• Dataset records:

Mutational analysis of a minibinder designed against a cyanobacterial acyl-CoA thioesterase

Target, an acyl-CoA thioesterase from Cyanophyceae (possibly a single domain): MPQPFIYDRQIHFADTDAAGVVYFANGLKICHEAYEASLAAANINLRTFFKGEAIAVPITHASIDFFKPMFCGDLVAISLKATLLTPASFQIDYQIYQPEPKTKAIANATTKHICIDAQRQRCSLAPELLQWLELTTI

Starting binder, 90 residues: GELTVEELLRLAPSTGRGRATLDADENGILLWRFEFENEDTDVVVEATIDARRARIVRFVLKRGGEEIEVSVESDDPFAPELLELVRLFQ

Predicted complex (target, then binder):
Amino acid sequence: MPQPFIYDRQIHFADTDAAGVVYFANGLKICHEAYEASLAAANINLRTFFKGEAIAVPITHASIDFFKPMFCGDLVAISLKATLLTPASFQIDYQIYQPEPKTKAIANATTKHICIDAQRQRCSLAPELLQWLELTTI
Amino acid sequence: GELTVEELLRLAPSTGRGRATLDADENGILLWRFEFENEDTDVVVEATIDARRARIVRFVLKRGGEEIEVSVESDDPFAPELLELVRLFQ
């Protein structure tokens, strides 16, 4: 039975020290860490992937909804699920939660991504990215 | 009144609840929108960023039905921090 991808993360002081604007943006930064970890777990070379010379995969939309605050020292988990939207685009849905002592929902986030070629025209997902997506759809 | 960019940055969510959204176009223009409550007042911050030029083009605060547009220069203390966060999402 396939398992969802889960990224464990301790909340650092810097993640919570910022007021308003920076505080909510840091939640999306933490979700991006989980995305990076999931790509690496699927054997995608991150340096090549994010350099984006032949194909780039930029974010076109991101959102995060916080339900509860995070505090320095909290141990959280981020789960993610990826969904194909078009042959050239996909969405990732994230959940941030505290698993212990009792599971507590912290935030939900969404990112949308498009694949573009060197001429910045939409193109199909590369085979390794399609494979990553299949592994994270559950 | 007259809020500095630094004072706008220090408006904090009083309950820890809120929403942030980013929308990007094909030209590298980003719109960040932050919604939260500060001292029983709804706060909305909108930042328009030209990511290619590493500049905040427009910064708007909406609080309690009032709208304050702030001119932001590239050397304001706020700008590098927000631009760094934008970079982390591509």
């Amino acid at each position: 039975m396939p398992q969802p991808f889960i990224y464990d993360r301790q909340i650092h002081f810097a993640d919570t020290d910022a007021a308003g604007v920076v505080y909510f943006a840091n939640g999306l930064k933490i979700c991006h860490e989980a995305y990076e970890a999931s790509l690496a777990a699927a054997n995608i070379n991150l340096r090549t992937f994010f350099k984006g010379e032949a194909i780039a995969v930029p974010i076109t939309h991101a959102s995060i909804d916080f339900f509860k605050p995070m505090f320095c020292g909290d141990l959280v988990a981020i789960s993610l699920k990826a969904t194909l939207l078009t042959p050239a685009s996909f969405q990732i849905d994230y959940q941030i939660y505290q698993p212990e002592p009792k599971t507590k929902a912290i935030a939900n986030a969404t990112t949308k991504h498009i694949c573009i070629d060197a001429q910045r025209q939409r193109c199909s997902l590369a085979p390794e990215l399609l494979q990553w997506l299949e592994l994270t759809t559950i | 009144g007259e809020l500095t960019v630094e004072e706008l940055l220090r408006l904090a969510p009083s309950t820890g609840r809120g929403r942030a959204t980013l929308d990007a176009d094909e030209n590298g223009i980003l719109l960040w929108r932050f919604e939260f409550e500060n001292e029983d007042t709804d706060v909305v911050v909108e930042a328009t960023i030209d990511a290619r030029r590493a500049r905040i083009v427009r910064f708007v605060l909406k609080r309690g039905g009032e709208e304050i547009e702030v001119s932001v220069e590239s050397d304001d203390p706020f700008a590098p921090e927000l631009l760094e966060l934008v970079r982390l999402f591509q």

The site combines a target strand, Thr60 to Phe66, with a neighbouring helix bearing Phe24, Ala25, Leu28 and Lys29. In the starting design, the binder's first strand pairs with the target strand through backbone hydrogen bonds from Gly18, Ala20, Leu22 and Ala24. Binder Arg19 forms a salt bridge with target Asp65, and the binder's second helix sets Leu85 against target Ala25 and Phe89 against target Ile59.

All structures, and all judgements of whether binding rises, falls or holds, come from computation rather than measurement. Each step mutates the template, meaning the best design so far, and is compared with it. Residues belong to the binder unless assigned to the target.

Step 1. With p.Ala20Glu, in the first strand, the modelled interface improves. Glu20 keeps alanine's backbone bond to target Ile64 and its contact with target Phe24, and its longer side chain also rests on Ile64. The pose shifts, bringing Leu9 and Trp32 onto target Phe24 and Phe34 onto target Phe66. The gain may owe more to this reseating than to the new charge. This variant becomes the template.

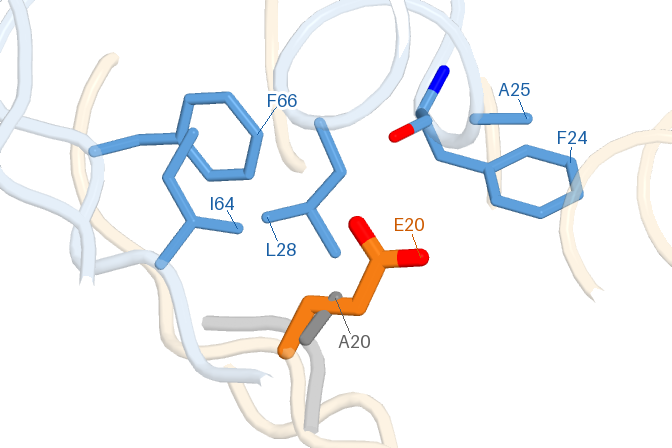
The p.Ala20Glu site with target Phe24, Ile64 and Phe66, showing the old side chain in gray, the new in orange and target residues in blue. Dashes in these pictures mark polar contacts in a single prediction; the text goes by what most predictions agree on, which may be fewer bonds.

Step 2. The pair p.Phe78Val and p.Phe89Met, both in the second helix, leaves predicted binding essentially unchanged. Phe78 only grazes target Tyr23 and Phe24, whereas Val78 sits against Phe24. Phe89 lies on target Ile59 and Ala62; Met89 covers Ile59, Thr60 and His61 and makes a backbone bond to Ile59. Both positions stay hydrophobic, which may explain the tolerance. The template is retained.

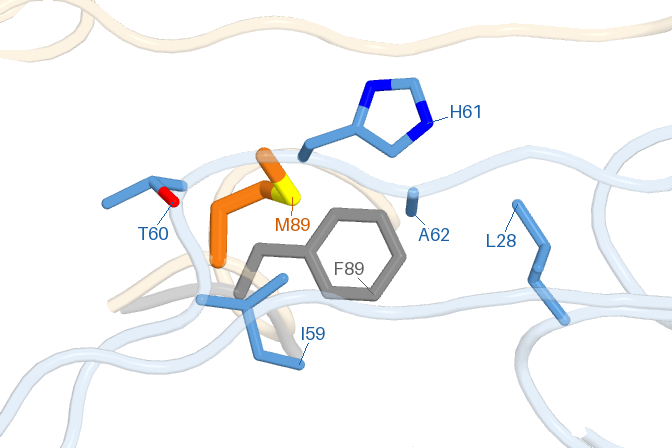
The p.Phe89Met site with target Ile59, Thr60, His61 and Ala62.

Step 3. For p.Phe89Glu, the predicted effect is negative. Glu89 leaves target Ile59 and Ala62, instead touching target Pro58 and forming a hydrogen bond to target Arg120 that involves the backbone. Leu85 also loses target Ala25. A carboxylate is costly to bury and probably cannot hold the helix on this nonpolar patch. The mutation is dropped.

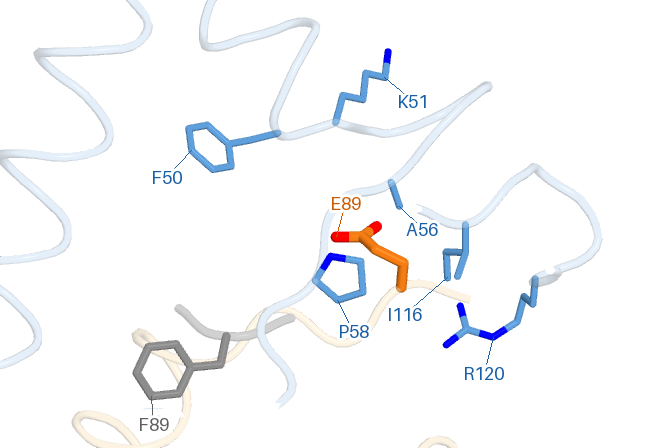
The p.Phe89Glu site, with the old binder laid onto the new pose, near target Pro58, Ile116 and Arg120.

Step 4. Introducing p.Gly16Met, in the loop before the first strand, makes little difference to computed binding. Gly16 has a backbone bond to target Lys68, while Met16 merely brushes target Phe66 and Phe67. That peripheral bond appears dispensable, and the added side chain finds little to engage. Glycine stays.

• What to work on: Identify all lines in the records above with the word "GELTVEELLRLAPSTGRGRATLDADENGILLWRFEFENEDTDVVVEATIDARRARIVRFVLKRGGEEIEVSVESDDPFAPELLELVRLFQ".

• Output of the exercise:
Starting binder, 90 residues: GELTVEELLRLAPSTGRGRATLDADENGILLWRFEFENEDTDVVVEATIDARRARIVRFVLKRGGEEIEVSVESDDPFAPELLELVRLFQ
Amino acid sequence: GELTVEELLRLAPSTGRGRATLDADENGILLWRFEFENEDTDVVVEATIDARRARIVRFVLKRGGEEIEVSVESDDPFAPELLELVRLFQ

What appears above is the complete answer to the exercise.